VIRGINIA AND HER SISTER, VANESSA BELL
Scenes, I note, seldom illustrate my relation with Vanessa; it has been too deep for ‘scenes’. Vanessa and I were both what we call tomboys; that is, we played cricket, scrambled over rocks, climbed trees, were said not to care for clothes and so on.
Until she was fifteen indeed, she was outwardly sober and austere, the most trustworthy, and always the eldest; sometimes she would lament her “responsibilities”. But beneath the serious surface … there burnt also the…passion for art. …Once I saw her scrawl on a black door a great maze of lines, with white chalk. “When I am a famous painter-” she began, and then turned shy and rubbed it out in her capable way...She was awkward as a long-legged colt.
Nessa, when Stella died was just eighteen. Vanessa … was exalted, in the most tragic way, to a strange position, full of power and responsibility.
And she moved, like some young Queen, all weighted down with the pomp of her ceremonial robes, perplexed and mournful, uncertain of her way.
Very soon after Stella’s death, Nessa and I formed together a close conspiracy. In that world of many men, coming and going, in that big house with innumerable rooms, we formed our private nucleus.

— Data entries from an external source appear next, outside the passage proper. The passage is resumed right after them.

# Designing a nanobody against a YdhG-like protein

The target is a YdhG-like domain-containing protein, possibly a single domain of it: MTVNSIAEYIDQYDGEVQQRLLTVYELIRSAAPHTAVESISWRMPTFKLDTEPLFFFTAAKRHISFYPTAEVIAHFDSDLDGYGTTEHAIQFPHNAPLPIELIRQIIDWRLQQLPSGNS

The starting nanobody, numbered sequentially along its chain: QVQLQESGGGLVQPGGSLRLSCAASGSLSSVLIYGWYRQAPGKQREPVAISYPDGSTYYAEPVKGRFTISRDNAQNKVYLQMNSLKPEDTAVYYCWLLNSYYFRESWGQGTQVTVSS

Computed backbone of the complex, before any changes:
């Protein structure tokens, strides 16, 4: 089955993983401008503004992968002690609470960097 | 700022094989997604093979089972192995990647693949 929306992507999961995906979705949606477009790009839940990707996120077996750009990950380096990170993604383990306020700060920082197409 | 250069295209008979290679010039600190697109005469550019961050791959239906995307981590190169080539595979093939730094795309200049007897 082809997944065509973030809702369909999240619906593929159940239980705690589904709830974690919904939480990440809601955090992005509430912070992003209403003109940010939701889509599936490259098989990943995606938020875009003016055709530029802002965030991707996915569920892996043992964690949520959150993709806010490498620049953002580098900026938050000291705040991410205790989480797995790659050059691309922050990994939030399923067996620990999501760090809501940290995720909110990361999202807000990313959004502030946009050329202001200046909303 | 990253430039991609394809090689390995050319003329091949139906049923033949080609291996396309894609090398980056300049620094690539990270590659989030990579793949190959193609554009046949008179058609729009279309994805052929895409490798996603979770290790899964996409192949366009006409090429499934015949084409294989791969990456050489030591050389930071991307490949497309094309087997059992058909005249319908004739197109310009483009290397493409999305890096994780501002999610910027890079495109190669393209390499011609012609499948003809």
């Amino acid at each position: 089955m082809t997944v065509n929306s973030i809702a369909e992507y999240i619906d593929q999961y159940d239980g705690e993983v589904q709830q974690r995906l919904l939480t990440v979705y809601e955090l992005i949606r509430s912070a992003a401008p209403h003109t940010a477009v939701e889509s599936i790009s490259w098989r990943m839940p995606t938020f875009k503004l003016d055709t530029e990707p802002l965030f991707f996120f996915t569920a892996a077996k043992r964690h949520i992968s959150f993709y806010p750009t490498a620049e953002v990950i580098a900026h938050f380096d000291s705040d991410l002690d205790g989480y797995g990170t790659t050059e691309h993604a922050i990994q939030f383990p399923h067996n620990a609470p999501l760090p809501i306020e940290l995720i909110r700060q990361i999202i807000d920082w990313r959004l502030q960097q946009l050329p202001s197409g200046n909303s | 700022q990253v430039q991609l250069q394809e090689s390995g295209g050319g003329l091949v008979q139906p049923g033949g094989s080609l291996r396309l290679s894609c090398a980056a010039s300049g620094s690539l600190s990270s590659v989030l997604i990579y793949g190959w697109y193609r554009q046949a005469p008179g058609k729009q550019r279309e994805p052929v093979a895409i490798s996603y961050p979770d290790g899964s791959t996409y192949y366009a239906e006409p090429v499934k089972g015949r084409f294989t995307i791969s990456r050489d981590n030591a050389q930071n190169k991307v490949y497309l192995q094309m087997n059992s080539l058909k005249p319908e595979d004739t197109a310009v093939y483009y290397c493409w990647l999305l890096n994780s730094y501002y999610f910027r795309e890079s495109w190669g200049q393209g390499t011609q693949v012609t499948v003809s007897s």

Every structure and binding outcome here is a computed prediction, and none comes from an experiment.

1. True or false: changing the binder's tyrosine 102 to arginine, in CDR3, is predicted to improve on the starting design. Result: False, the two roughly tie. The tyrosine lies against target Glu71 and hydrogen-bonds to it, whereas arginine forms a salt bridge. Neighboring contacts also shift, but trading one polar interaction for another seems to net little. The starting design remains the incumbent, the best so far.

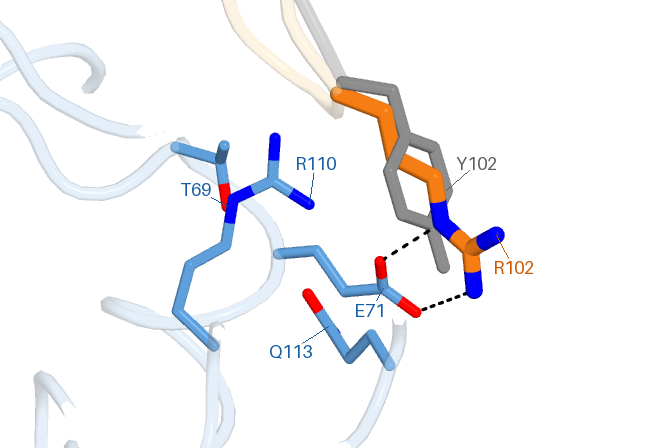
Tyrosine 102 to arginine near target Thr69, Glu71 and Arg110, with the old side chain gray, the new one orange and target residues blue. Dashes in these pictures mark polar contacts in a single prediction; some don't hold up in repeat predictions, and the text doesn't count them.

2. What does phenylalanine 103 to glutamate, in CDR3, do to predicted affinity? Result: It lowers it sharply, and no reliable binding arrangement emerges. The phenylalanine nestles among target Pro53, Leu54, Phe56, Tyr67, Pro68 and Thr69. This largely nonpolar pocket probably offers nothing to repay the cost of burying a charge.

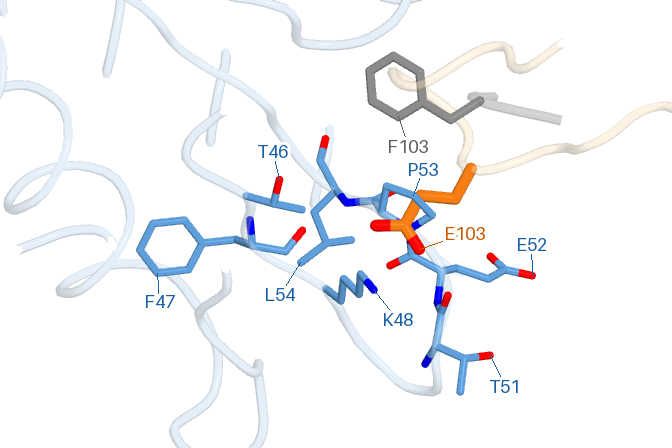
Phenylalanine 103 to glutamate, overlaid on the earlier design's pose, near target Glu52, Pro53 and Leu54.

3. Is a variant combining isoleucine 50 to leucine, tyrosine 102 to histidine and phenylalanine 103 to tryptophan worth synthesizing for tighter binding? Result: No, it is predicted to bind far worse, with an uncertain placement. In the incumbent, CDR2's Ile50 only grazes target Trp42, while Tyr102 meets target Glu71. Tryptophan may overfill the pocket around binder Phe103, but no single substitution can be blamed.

I visualize it as a little sensitive center of acute life; of instantaneous sympathy, in the great echoing shell of Hyde Park Gate. The shell was empty all day. In the evening they would all come; Adrian from Westminster; Jack from Lincoln’s Inn Fields; George from the Post office or the Treasury. Every day we did battle for that which was always being snatched from us, or distorted.
The most imminent obstacle, the most oppressive stone laid upon our vitality and its struggle to live was of course father. Day after day we tried to remove the pressure of his tremendous obstacle. Then father died.
Vanessa wound up Hyde Park Gate once and for all. She had sold; she had burnt; she had sorted. It was thus that 46 Gordon Square came into existence. Everything was going to be new; everything was going to be different. Everything was on trial.